The example is not very general and should not be used in actual production code. Instead, it is meant to complement the simple example provided in the documentation. The code is available on GitHub:
Example on GitHubForward Operation
The listing below shows the implementation of the forward operation, i.e. given an input vector and a weight matrix the matrix-vector product is calculated.
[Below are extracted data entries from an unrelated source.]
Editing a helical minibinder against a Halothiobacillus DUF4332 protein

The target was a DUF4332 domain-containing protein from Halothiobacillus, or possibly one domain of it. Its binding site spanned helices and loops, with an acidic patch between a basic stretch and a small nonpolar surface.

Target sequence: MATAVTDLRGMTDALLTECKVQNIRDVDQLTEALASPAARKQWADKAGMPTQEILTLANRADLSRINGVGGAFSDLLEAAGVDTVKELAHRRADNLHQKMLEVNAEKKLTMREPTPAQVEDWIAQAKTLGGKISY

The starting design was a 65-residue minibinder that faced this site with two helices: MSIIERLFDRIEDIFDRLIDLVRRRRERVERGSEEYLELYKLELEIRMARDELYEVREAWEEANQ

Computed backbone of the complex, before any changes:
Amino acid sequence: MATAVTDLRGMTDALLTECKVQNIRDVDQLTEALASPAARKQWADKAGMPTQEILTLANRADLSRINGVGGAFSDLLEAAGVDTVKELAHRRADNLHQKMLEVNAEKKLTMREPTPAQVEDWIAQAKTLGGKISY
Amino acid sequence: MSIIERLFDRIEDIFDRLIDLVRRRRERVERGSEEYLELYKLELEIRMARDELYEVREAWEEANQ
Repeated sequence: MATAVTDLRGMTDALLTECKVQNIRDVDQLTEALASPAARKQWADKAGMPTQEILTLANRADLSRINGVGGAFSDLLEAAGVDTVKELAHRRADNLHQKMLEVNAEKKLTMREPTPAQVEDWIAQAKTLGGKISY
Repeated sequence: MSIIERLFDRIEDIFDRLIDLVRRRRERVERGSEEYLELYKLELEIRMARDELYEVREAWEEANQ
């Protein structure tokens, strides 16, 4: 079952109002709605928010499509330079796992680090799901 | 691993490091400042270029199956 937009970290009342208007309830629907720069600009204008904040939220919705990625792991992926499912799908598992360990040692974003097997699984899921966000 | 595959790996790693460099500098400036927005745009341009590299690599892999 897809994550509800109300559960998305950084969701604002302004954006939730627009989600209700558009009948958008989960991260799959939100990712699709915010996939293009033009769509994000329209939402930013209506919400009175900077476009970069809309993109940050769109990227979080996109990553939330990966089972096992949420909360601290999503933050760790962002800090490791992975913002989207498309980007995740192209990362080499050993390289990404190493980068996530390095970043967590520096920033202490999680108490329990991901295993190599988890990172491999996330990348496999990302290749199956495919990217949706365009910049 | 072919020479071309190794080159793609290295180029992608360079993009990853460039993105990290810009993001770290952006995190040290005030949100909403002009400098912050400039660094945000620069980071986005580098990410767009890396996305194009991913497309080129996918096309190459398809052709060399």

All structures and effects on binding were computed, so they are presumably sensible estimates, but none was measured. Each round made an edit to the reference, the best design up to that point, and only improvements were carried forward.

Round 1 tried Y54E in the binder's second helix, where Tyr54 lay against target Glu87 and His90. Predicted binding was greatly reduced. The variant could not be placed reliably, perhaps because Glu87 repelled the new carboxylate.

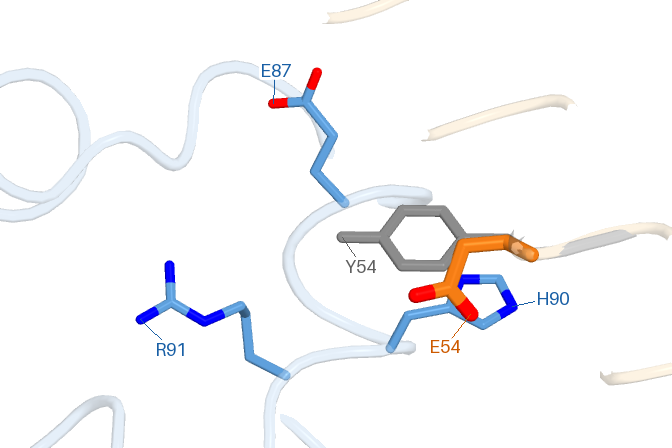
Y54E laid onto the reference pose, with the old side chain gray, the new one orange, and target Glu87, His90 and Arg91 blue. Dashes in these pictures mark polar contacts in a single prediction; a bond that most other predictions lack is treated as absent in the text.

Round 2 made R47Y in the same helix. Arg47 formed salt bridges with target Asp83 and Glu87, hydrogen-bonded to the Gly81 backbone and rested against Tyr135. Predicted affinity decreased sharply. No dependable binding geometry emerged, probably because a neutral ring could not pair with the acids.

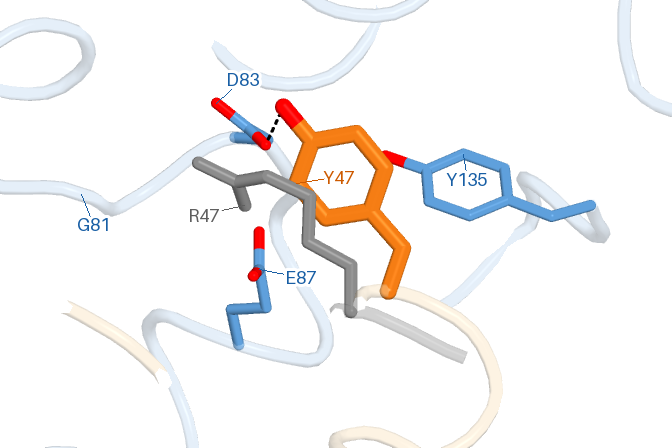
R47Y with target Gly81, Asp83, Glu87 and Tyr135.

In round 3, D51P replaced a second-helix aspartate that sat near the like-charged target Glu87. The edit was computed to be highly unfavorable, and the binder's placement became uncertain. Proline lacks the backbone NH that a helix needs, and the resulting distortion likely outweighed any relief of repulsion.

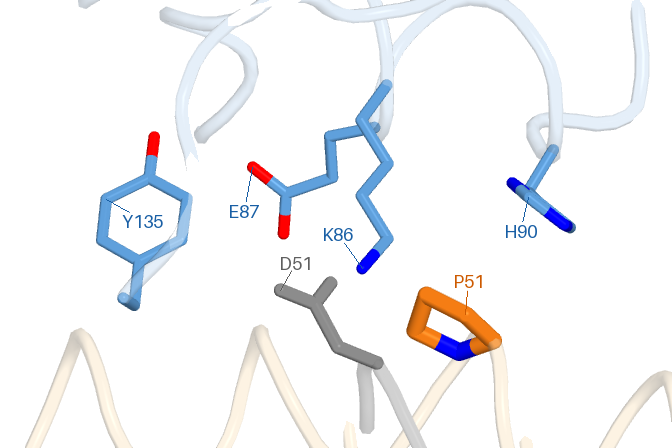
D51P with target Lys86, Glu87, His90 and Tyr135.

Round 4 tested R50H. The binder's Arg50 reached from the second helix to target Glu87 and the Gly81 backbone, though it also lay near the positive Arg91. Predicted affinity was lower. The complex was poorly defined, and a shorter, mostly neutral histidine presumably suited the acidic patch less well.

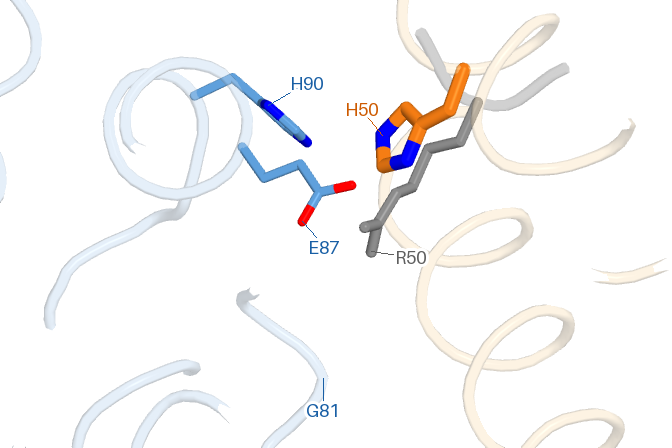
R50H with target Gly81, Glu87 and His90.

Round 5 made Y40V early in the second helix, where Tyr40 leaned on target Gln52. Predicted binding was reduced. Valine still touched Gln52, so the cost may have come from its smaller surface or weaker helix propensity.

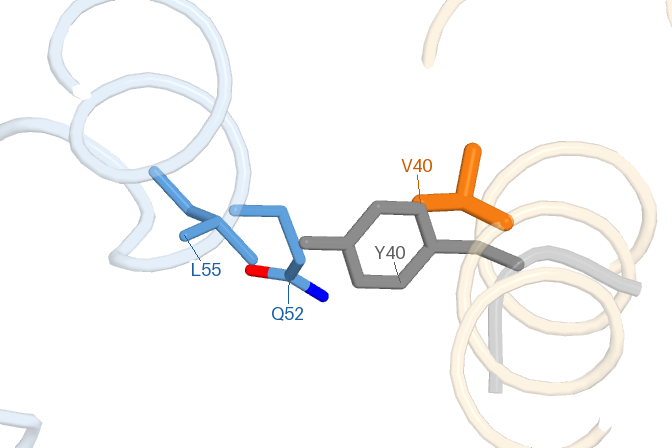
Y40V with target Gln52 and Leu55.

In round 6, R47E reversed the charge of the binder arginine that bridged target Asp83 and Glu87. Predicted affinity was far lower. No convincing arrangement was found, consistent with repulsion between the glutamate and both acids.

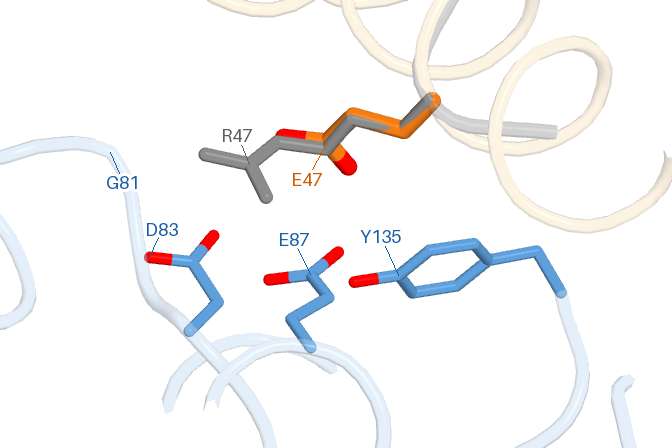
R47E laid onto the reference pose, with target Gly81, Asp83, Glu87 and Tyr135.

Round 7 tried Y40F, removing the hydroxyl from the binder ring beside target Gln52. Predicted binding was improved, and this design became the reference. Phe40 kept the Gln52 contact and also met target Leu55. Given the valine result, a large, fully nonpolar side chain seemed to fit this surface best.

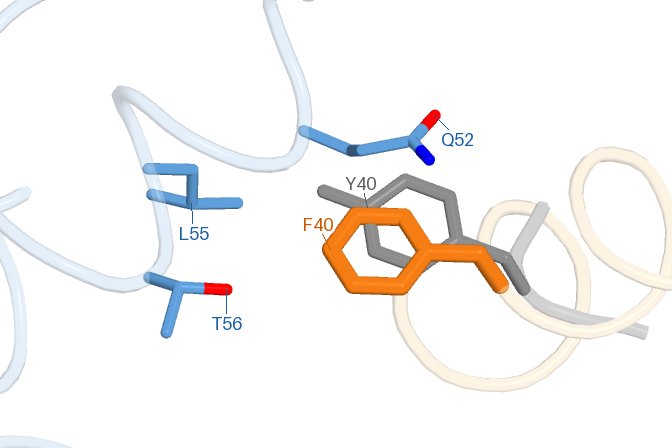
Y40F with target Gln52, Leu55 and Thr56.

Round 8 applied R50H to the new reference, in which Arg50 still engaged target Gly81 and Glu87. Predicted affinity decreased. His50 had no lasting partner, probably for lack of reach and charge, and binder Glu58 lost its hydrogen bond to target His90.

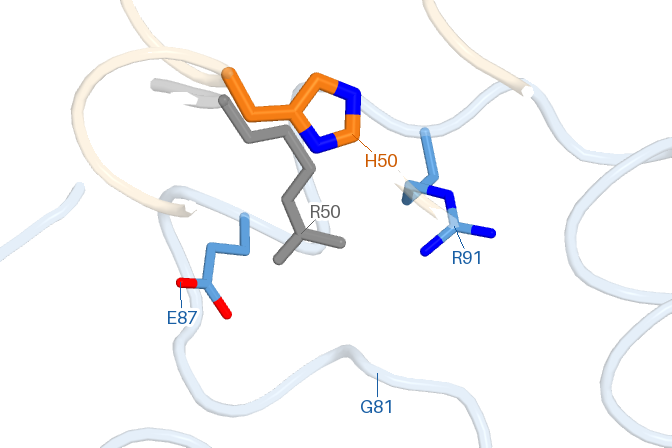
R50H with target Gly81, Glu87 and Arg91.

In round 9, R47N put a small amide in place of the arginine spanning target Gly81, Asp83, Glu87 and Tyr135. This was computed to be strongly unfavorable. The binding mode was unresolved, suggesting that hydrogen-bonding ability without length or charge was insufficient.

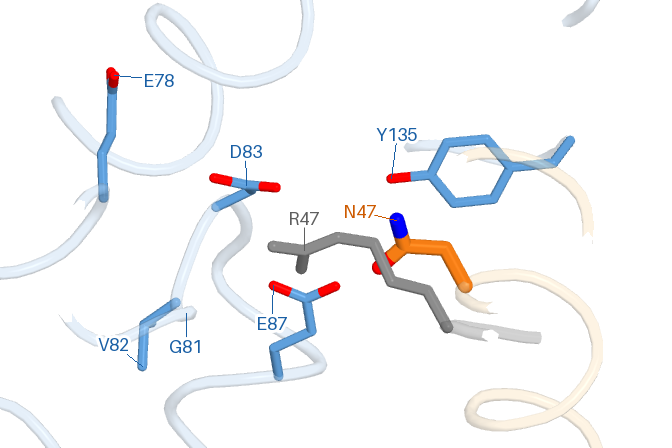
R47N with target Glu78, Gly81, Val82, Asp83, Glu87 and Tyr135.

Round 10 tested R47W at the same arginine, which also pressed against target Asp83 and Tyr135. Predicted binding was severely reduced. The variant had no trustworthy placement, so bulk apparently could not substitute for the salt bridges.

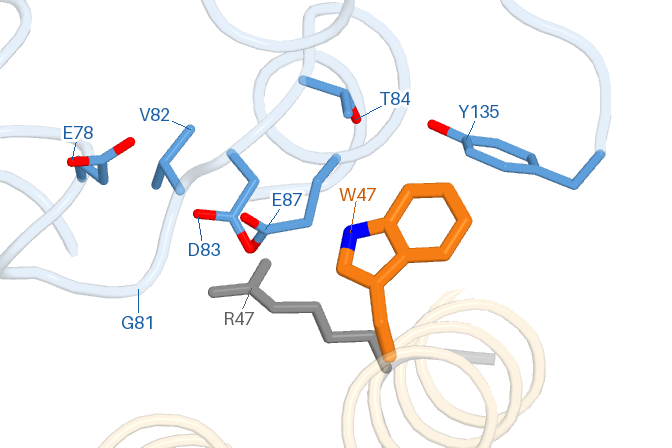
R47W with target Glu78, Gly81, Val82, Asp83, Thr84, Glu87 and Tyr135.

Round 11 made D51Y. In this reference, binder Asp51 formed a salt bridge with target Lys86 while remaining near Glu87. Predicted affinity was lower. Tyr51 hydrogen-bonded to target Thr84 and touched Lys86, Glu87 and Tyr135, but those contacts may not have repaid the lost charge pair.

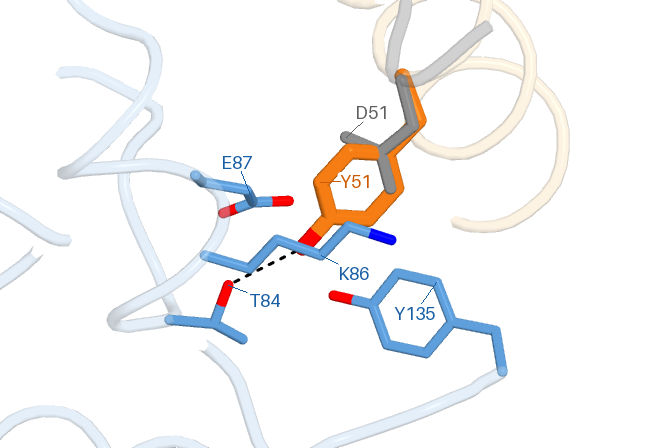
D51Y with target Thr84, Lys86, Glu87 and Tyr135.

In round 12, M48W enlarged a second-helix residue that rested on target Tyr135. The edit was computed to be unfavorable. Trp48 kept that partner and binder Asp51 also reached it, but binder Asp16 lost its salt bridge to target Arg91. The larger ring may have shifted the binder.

The implemented is saved to inner_product.cc in an arbitrary directory:
/// \file inner_product.cc
/// \author David Stutz
/// \brief Implementation of a inner product (i.e. fully connected layer)
/// operation in Tensorflow.
#include "tensorflow/core/framework/op_kernel.h"
#include "tensorflow/core/framework/tensor_shape.h"
#include "tensorflow/core/platform/default/logging.h"
#include "tensorflow/core/framework/shape_inference.h"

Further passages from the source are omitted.